ISIS attacks have killed more than 500 people outside its Syria and Iraq-based caliphate in the past two months, including more than 100 victims in France, 224 in a Russian plane above Egypt’s Sinai Peninsula, more than 100 in Turkey and almost 40 in Beirut. On Tuesday, German police evacuated a stadium in Hanover where the German and Dutch national soccer teams were about to play because of what officials called a “concrete” tip about a planned bombing.

Officials believe the terror group’s strike in Paris might be part of a systematic attack on Western powers that have launched, aided or endorsed military strikes against ISIS targets on the ground. They also say they are watching for signs that individuals or a group with greater operational abilities, meaning bombmaking and terror plotting, is either aiding ISIS or has joined forces with the organization.

On Monday, CIA Director John Brennan said that ISIS had “developed an external operations agenda that it is now implementing with lethal effect. … This is not something that was done in a matter of days. This was carefully planned over the course of … several months.” Brennan also said, “I would anticipate this is not the only operation that [ISIS] has in the pipeline.”

The U.S. counterterrorism community believes, based on intelligence and not just ISIS claims, that the terror network is now actively engaged in exporting terrorism worldwide as a way of expanding its global footprint and establishing a religious caliphate.

ISIS is also targeting a variety of powerful enemies at the same time, including the European allies of the United States, but also Russia and even Hezbollah, the Shi'ite (terrorist) organization aligned with Syria that U.S. intelligence officials believe at least a corollary target of a recent attack in Beirut.

“ISIS has, for whatever reason — whether because they are taking some hits in Iraq and Syria — has made a significant turn to focus on external operations,” said one senior U.S. intelligence official. “That’s what we’re seeing in terms of Sinai, in terms of Beirut and certainly in terms of Paris.” The official spoke on the condition of anonymity because of an administration-wide ban on discussing ongoing counterterrorism operations.

The official said that the U.S. and allied intelligence agencies don’t know what precipitated the change in focus, but said that it appears to have been in the works for far too long to be a response to some minor losses in territory that ISIS has suffered in recent months in patches of Iraq and Syria.

Instead, the shift appears to be strategic, which is of even more concern to Washington because it suggests that more well-planned attacks might be in the planning or even operational stages.

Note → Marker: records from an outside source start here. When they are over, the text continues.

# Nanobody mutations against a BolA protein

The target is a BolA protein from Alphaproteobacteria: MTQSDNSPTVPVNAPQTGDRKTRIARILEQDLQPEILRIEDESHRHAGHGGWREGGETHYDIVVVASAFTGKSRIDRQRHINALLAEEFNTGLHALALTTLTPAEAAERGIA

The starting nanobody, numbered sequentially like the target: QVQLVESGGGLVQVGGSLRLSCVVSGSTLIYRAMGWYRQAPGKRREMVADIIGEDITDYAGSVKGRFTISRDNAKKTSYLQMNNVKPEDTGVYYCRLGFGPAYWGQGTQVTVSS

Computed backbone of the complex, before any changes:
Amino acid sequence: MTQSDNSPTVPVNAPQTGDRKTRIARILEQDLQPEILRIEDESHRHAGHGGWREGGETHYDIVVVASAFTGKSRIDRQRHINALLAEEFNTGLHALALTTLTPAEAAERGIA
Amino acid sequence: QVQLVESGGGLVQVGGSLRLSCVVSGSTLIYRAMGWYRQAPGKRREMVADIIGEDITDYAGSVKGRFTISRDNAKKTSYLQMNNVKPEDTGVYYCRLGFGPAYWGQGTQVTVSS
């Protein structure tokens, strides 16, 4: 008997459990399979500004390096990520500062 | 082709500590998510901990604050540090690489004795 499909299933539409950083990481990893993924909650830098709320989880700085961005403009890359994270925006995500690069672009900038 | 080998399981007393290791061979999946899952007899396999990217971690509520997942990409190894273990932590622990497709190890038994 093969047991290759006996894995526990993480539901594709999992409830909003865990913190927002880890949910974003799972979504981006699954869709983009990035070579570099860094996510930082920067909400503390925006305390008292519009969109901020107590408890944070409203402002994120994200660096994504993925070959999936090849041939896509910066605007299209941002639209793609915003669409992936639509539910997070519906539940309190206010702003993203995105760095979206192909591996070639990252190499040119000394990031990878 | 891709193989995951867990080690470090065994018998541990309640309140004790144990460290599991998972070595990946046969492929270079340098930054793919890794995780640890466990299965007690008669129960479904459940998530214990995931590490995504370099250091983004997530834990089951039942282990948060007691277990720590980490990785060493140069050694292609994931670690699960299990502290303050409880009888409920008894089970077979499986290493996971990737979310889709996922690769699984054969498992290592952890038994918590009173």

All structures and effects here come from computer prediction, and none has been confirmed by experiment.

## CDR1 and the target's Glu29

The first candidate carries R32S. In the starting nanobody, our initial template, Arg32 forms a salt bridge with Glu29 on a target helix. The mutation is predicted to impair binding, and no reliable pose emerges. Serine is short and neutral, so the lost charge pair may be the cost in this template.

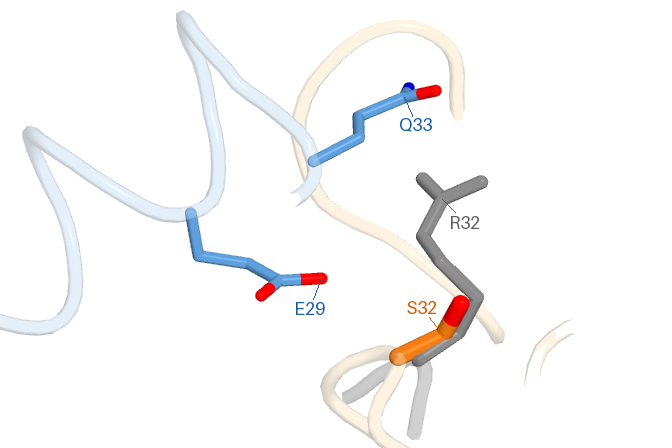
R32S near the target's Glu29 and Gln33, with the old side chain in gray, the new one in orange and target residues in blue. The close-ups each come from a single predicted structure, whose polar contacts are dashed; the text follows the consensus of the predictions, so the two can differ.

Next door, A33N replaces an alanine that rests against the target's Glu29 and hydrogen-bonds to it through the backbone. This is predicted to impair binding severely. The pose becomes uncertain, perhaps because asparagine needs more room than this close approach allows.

“I think this is a splendid way of ISIS raising its banner, reinforcing the establishment of the Caliphate and attacking the US and the West, Russia, and the Egyptians as way of saying, ‘Look all you disgruntled people in the Middle East and the Muslim World, we’re the game. We’re the guys. It’s not al Qaeda, it’s not anyone else. It’s us.”

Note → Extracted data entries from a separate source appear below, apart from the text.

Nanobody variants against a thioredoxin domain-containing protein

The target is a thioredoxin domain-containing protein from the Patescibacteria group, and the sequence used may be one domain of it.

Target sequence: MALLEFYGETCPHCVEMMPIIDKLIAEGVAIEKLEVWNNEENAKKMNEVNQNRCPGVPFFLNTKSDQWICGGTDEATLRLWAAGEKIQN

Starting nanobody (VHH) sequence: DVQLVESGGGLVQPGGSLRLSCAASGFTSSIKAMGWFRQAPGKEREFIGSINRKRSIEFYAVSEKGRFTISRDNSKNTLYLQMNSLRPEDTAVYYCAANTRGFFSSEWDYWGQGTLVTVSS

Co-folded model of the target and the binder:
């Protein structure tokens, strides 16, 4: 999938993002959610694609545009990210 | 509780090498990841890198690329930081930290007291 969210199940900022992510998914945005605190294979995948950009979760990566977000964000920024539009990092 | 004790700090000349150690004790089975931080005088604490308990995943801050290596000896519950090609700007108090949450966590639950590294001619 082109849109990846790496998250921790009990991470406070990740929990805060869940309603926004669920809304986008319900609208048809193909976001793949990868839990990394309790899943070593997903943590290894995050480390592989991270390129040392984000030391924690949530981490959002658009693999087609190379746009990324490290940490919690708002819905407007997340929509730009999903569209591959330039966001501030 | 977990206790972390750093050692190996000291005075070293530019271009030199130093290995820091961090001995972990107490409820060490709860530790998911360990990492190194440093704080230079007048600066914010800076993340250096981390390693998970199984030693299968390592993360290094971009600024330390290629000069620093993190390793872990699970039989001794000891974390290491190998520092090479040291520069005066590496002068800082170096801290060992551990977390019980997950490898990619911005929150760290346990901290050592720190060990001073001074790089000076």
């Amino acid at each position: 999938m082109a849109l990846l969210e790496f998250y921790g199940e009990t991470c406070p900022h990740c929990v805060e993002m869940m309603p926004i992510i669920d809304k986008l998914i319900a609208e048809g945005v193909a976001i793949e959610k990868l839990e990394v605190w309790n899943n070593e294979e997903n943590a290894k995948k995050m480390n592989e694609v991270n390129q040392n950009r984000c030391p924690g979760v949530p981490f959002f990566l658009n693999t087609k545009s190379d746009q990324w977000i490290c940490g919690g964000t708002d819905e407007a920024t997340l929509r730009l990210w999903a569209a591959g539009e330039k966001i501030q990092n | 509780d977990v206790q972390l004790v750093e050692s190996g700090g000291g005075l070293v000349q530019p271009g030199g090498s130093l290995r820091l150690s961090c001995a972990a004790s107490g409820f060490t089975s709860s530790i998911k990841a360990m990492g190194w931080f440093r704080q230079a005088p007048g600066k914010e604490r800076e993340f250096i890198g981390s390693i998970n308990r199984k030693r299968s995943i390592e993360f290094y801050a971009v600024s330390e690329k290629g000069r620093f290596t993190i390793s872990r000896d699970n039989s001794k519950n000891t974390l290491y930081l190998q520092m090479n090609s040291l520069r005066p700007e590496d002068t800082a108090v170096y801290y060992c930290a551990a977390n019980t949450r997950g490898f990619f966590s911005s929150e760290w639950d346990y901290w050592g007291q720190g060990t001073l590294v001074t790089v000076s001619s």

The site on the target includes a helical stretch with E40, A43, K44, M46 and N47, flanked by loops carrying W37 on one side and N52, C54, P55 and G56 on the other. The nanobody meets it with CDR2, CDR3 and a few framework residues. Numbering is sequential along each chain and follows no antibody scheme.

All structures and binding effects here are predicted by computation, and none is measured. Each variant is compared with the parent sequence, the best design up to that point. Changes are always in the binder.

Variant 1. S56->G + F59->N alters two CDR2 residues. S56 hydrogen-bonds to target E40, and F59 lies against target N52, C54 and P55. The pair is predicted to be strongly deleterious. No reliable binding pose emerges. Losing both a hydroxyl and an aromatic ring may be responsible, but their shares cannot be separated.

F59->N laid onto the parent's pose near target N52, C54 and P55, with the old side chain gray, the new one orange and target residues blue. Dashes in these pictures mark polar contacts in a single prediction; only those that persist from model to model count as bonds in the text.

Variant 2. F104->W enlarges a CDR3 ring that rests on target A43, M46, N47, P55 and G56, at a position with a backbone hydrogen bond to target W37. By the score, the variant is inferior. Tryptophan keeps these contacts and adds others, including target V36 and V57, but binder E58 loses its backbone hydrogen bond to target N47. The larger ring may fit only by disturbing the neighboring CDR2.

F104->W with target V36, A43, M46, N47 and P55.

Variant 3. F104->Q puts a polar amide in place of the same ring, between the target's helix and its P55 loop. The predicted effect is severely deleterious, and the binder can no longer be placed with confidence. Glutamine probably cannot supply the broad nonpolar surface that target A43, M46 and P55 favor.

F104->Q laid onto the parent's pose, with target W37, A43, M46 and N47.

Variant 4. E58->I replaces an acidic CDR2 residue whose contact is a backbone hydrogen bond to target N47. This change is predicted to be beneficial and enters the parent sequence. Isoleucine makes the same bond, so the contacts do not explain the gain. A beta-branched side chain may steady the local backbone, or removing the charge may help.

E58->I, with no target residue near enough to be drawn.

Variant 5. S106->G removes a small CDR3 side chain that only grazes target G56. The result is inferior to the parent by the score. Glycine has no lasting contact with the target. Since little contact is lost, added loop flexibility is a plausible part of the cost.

A second official said early analysis indicates the attacks are part of ISIS’s growing capabilities as it adds experience and personnel. “Call it the benefits of recruiting,” he said.

The CIA, Pentagon and other U.S. agencies are scrambling to determine whether any ISIS operatives have penetrated U.S. defenses and are trying to launch attacks on U.S. soil. So far, there is little if any evidence of that, but authorities are mobilizing quickly to harden U.S. targets overseas such as embassies and multinational corporations.

Douglas Ollivant, former director for Iraq at the National Security Council during both the Bush and Obama administrations, said he doubted that ISIS could launch attacks on U.S. soil for several reasons, including the success of a multiagency U.S. effort to harden the borders. Also, he said, the United States doesn’t have the same large populations of disaffected Muslims from South Asia and North Africa who have traveled to Syria and Iraq as many countries in Europe and Asia.

“If you are overseas, you may want to be concerned, especially in the Middle East or Europe,” Ollivant said. “In the U.S., not so much.”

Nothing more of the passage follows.